Ma anche del «grembo delle israeliane». Che ora fanno più figli delle
palestinesi nella Cisgiordania. Un po’ più di tre bambini a testa contro
un po’ meno di tre. Con le famiglie ultraortodosse che hanno
addirittura una media di cinque figli per donna.
Crescete e moltiplicatevi
Israele
oggi conta 8,5 milioni di abitanti, oltre dieci volte la popolazione
nel 1948. Le statistiche israeliane includono nel conto Gerusalemme Est,
il Golan e alcuni insediamenti in Cisgiordania, che non sono
riconosciuti come suo territorio dalla comunità internazionale.

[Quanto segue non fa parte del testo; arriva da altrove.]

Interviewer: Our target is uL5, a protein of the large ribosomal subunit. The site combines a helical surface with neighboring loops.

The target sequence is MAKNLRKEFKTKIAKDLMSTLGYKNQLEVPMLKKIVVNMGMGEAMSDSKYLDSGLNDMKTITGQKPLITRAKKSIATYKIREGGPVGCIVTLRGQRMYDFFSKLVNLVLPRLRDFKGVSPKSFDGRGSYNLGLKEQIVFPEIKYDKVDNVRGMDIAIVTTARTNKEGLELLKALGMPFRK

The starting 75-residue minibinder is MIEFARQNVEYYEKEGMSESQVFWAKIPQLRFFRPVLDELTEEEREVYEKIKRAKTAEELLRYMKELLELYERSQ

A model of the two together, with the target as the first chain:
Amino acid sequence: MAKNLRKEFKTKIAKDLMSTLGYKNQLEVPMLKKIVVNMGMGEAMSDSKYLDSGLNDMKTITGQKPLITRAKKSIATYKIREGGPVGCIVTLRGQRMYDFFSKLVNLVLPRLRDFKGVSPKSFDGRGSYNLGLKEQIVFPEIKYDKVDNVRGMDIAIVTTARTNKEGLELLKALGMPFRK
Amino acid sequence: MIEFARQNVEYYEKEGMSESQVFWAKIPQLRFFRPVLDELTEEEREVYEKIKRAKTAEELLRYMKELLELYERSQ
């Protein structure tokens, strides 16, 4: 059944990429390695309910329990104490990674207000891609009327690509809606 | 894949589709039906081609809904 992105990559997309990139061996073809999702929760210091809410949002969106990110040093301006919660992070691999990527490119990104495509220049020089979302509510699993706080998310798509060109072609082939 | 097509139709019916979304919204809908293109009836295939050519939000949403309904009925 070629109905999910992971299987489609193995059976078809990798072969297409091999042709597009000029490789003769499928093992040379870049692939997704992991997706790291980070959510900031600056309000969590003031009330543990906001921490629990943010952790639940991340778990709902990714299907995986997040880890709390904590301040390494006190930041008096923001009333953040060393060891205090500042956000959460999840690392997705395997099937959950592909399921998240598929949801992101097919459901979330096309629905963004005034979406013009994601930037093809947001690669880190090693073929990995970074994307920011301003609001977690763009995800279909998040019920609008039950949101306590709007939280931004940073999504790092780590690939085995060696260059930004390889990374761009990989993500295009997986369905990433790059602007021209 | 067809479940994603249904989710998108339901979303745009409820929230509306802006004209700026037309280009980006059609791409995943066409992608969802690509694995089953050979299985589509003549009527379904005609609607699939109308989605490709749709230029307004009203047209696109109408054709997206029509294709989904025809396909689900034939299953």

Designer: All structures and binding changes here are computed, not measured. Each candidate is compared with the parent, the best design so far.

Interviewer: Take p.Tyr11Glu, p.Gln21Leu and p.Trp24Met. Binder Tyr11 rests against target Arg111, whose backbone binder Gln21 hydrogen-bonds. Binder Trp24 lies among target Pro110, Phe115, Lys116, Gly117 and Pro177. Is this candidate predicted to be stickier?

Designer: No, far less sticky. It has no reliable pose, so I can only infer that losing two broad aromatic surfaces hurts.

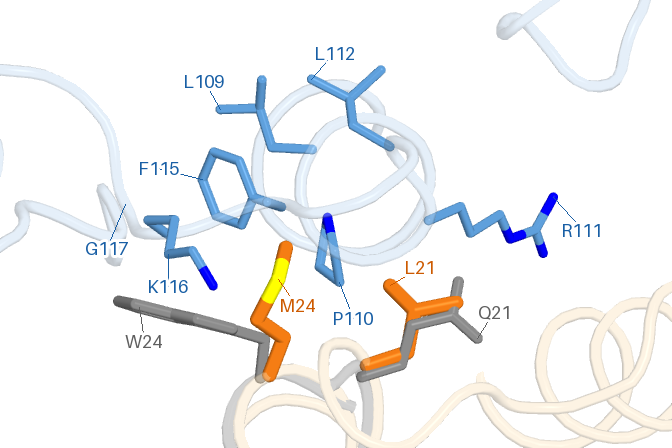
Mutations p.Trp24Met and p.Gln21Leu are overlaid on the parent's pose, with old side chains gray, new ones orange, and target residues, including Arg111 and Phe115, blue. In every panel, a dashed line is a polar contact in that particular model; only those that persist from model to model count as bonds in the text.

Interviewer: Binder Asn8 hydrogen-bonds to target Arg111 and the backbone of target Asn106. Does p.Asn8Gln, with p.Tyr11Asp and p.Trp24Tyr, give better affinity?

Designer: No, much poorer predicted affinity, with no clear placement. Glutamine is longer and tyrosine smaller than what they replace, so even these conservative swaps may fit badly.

In ogni
caso il trend demografico è quello. Dopo essere calato fino a 2,8
all’inizio degli Anni Novanta, il numero di figli per donna in Israele è
arrivato l’anno scorso a 3,1. Analizzato per religione il tasso è del
3,1 per gli ebrei, del 3,3 per i musulmani e solo del 2,2 per i
cristiani arabo-palestinesi.
Anche se non ci sono dati separati
per gli abitanti della Cisgiordania, si può intuire un andamento simile,
con una media finale di 2,8 figli per donna, meno che in Israele. Negli
Anni Settanta era di otto figli per donna.
La popolazione
palestinese ora è di 2,6 milioni in Cisgiordania, più 220 mila a
Gerusalemme Est, che è stata annessa da Israele nel 1967. Anch’essa è
più che decuplicata rispetto al 1948, ma la tendenza è al rallentamento.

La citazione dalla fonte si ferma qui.